MrsWombat · 20/01/2021 14:57

You probably have a local co-op somewhere near you. For £1.99 and a minimum order of £15 they will deliver to you within a couple of hours if there is a slot available. (There are normally plenty available in my area)

I would also reach out to your son's school, explain the situation and see what they suggest. They might offer a daily welfare call if one of you tests positive to make sure your son is ok. My primary school has been doing similar for a variety of reasons.
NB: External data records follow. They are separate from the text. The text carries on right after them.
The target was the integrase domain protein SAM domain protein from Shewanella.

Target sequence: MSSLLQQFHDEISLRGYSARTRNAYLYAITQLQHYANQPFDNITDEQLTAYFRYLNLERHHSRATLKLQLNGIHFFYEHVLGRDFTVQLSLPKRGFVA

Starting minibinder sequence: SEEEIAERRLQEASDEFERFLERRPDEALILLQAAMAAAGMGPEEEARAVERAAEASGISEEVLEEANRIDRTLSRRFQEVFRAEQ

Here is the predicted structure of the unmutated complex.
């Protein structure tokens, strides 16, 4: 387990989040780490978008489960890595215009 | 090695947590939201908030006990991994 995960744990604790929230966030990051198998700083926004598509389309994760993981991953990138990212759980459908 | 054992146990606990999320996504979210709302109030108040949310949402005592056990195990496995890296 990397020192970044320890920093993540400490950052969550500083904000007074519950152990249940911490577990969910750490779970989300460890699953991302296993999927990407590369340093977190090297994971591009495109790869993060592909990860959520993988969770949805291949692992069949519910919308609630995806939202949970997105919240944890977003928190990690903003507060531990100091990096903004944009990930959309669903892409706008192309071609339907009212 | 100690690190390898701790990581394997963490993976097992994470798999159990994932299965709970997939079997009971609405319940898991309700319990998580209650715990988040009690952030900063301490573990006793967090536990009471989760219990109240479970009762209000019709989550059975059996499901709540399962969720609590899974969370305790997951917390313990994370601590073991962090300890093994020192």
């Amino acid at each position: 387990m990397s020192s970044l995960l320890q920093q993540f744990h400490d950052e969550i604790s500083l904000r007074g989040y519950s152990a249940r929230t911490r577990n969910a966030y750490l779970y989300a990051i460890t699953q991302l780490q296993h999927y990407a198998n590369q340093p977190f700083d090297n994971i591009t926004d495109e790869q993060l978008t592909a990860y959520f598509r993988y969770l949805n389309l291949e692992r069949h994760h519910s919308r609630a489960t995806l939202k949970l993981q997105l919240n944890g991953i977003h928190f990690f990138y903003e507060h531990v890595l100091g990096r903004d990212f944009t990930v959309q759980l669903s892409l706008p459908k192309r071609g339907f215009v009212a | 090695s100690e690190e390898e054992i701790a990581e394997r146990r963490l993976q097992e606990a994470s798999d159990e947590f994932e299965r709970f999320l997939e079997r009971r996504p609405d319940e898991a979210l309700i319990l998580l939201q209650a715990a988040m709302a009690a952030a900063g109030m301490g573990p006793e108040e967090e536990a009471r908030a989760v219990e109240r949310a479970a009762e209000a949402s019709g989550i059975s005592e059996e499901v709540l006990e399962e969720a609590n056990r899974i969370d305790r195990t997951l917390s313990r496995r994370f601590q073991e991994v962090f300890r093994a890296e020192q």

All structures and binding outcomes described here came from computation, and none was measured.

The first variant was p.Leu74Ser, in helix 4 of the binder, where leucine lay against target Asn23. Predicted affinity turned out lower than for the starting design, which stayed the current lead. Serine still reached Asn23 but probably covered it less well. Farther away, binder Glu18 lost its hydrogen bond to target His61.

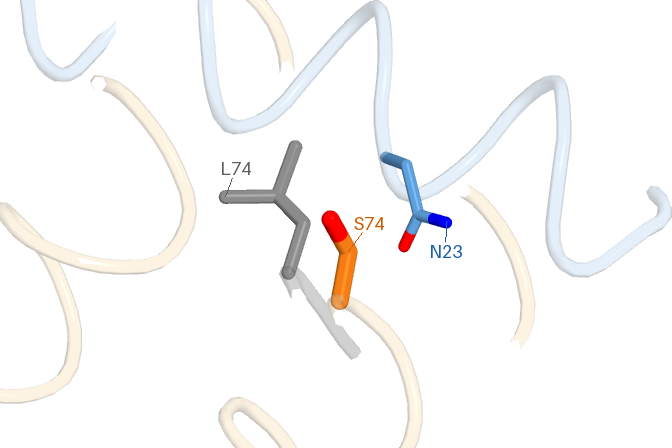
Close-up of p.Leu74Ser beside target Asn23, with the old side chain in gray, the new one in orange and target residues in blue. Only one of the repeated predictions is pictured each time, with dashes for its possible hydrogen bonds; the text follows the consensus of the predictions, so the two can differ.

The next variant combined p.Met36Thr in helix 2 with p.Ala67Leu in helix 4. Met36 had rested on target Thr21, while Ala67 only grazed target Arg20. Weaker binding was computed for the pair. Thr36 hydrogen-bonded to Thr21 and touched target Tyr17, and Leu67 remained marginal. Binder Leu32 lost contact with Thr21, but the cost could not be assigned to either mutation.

Frequentflier · 20/01/2021 18:46

Thanks for all the kind advice. I do have an oximeter, a thermometer and a first aid kit. Trying also to stay away from the news. I have been lucky to get weekly grocery deliveries so far and have not had to go to the supermarket. Going to call my GP tom to ask abt the vaccination schedule.

OP posts:
Lovelydovey · 20/01/2021 21:24

Don’t call your Gp to ask about the vaccination schedule. You will be called when it is your turn. GPs don’t have time to speculate on when that might be.

MRex · 20/01/2021 21:57

@Lovelydovey - OP's DH has a condition that may or may not make him CEV, and he arrived in the country after CEV lists were drawn up. We don't know how much the GP knows about his history, but his vulnerability may need to be assessed.